SUPPLIED RECORDS: Begin

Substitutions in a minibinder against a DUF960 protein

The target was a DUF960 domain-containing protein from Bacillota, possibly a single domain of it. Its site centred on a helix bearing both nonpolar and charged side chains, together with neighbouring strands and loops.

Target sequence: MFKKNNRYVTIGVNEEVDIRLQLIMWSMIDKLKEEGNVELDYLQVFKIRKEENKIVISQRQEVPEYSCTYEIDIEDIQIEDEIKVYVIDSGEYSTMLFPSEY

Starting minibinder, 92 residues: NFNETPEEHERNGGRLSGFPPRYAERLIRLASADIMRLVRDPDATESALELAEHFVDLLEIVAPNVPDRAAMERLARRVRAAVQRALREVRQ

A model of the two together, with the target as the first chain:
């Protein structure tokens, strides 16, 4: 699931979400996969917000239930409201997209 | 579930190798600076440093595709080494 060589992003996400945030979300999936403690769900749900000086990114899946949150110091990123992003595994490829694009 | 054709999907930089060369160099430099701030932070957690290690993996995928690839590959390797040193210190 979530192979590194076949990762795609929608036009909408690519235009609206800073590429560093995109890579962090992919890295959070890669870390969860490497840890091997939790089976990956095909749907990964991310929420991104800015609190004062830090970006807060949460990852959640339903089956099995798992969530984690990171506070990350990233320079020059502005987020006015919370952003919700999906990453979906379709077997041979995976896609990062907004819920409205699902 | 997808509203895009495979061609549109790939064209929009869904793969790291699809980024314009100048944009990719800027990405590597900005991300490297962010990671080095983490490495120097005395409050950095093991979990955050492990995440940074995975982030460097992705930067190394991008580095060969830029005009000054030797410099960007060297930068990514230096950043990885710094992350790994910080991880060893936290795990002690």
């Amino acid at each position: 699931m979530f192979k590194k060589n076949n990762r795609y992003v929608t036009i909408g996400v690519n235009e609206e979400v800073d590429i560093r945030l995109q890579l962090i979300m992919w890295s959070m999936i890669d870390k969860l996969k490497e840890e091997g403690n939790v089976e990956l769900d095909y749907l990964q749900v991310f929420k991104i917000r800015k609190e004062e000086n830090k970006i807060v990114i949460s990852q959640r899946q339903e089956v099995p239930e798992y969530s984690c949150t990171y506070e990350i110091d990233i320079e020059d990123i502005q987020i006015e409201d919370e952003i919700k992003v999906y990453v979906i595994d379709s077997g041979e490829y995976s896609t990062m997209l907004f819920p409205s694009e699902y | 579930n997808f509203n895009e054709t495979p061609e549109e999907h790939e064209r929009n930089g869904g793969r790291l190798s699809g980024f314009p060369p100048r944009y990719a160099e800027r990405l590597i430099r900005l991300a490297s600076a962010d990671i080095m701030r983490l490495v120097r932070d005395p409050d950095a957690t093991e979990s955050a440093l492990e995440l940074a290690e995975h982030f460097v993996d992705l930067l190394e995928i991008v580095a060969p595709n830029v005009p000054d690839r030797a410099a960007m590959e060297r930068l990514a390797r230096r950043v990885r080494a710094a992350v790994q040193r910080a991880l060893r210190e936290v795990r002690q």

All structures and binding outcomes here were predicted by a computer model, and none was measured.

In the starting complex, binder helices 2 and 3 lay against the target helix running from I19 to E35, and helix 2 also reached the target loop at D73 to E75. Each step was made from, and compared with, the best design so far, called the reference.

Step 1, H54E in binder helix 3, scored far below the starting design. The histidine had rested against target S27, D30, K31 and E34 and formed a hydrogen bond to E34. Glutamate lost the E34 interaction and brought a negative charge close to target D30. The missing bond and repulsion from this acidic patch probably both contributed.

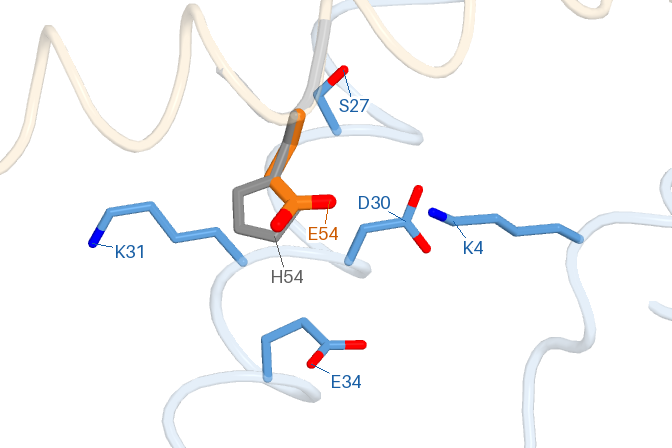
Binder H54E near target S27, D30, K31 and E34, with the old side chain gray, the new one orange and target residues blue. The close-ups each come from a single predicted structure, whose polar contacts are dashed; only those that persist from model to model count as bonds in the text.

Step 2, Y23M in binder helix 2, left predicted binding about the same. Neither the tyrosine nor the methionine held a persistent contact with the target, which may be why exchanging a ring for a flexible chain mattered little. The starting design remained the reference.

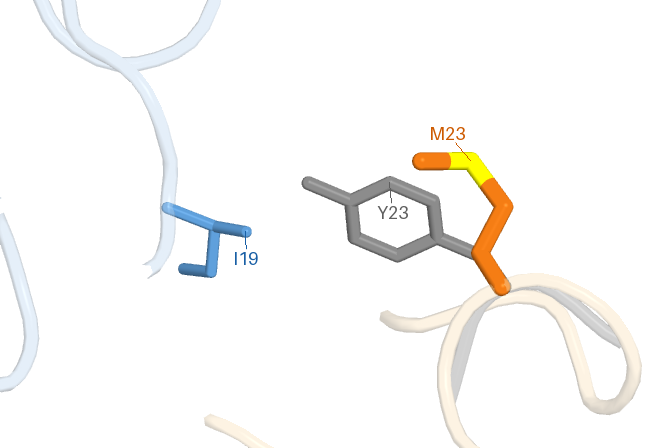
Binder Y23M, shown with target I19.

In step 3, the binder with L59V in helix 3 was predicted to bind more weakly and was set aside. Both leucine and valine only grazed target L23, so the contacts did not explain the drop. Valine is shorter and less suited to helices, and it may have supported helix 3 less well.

SUPPLIED RECORDS: End

PROBLEM TO WORK ON
With the images excluded, all entries are to be given again exactly.

TASK ANSWER
Substitutions in a minibinder against a DUF960 protein

The target was a DUF960 domain-containing protein from Bacillota, possibly a single domain of it. Its site centred on a helix bearing both nonpolar and charged side chains, together with neighbouring strands and loops.

Target sequence: MFKKNNRYVTIGVNEEVDIRLQLIMWSMIDKLKEEGNVELDYLQVFKIRKEENKIVISQRQEVPEYSCTYEIDIEDIQIEDEIKVYVIDSGEYSTMLFPSEY

Starting minibinder, 92 residues: NFNETPEEHERNGGRLSGFPPRYAERLIRLASADIMRLVRDPDATESALELAEHFVDLLEIVAPNVPDRAAMERLARRVRAAVQRALREVRQ

A model of the two together, with the target as the first chain:
């Protein structure tokens, strides 16, 4: 699931979400996969917000239930409201997209 | 579930190798600076440093595709080494 060589992003996400945030979300999936403690769900749900000086990114899946949150110091990123992003595994490829694009 | 054709999907930089060369160099430099701030932070957690290690993996995928690839590959390797040193210190 979530192979590194076949990762795609929608036009909408690519235009609206800073590429560093995109890579962090992919890295959070890669870390969860490497840890091997939790089976990956095909749907990964991310929420991104800015609190004062830090970006807060949460990852959640339903089956099995798992969530984690990171506070990350990233320079020059502005987020006015919370952003919700999906990453979906379709077997041979995976896609990062907004819920409205699902 | 997808509203895009495979061609549109790939064209929009869904793969790291699809980024314009100048944009990719800027990405590597900005991300490297962010990671080095983490490495120097005395409050950095093991979990955050492990995440940074995975982030460097992705930067190394991008580095060969830029005009000054030797410099960007060297930068990514230096950043990885710094992350790994910080991880060893936290795990002690």
């Amino acid at each position: 699931m979530f192979k590194k060589n076949n990762r795609y992003v929608t036009i909408g996400v690519n235009e609206e979400v800073d590429i560093r945030l995109q890579l962090i979300m992919w890295s959070m999936i890669d870390k969860l996969k490497e840890e091997g403690n939790v089976e990956l769900d095909y749907l990964q749900v991310f929420k991104i917000r800015k609190e004062e000086n830090k970006i807060v990114i949460s990852q959640r899946q339903e089956v099995p239930e798992y969530s984690c949150t990171y506070e990350i110091d990233i320079e020059d990123i502005q987020i006015e409201d919370e952003i919700k992003v999906y990453v979906i595994d379709s077997g041979e490829y995976s896609t990062m997209l907004f819920p409205s694009e699902y | 579930n997808f509203n895009e054709t495979p061609e549109e999907h790939e064209r929009n930089g869904g793969r790291l190798s699809g980024f314009p060369p100048r944009y990719a160099e800027r990405l590597i430099r900005l991300a490297s600076a962010d990671i080095m701030r983490l490495v120097r932070d005395p409050d950095a957690t093991e979990s955050a440093l492990e995440l940074a290690e995975h982030f460097v993996d992705l930067l190394e995928i991008v580095a060969p595709n830029v005009p000054d690839r030797a410099a960007m590959e060297r930068l990514a390797r230096r950043v990885r080494a710094a992350v790994q040193r910080a991880l060893r210190e936290v795990r002690q």

All structures and binding outcomes here were predicted by a computer model, and none was measured.

In the starting complex, binder helices 2 and 3 lay against the target helix running from I19 to E35, and helix 2 also reached the target loop at D73 to E75. Each step was made from, and compared with, the best design so far, called the reference.

Step 1, H54E in binder helix 3, scored far below the starting design. The histidine had rested against target S27, D30, K31 and E34 and formed a hydrogen bond to E34. Glutamate lost the E34 interaction and brought a negative charge close to target D30. The missing bond and repulsion from this acidic patch probably both contributed.

Binder H54E near target S27, D30, K31 and E34, with the old side chain gray, the new one orange and target residues blue. The close-ups each come from a single predicted structure, whose polar contacts are dashed; only those that persist from model to model count as bonds in the text.

Step 2, Y23M in binder helix 2, left predicted binding about the same. Neither the tyrosine nor the methionine held a persistent contact with the target, which may be why exchanging a ring for a flexible chain mattered little. The starting design remained the reference.

Binder Y23M, shown with target I19.

In step 3, the binder with L59V in helix 3 was predicted to bind more weakly and was set aside. Both leucine and valine only grazed target L23, so the contacts did not explain the drop. Valine is shorter and less suited to helices, and it may have supported helix 3 less well.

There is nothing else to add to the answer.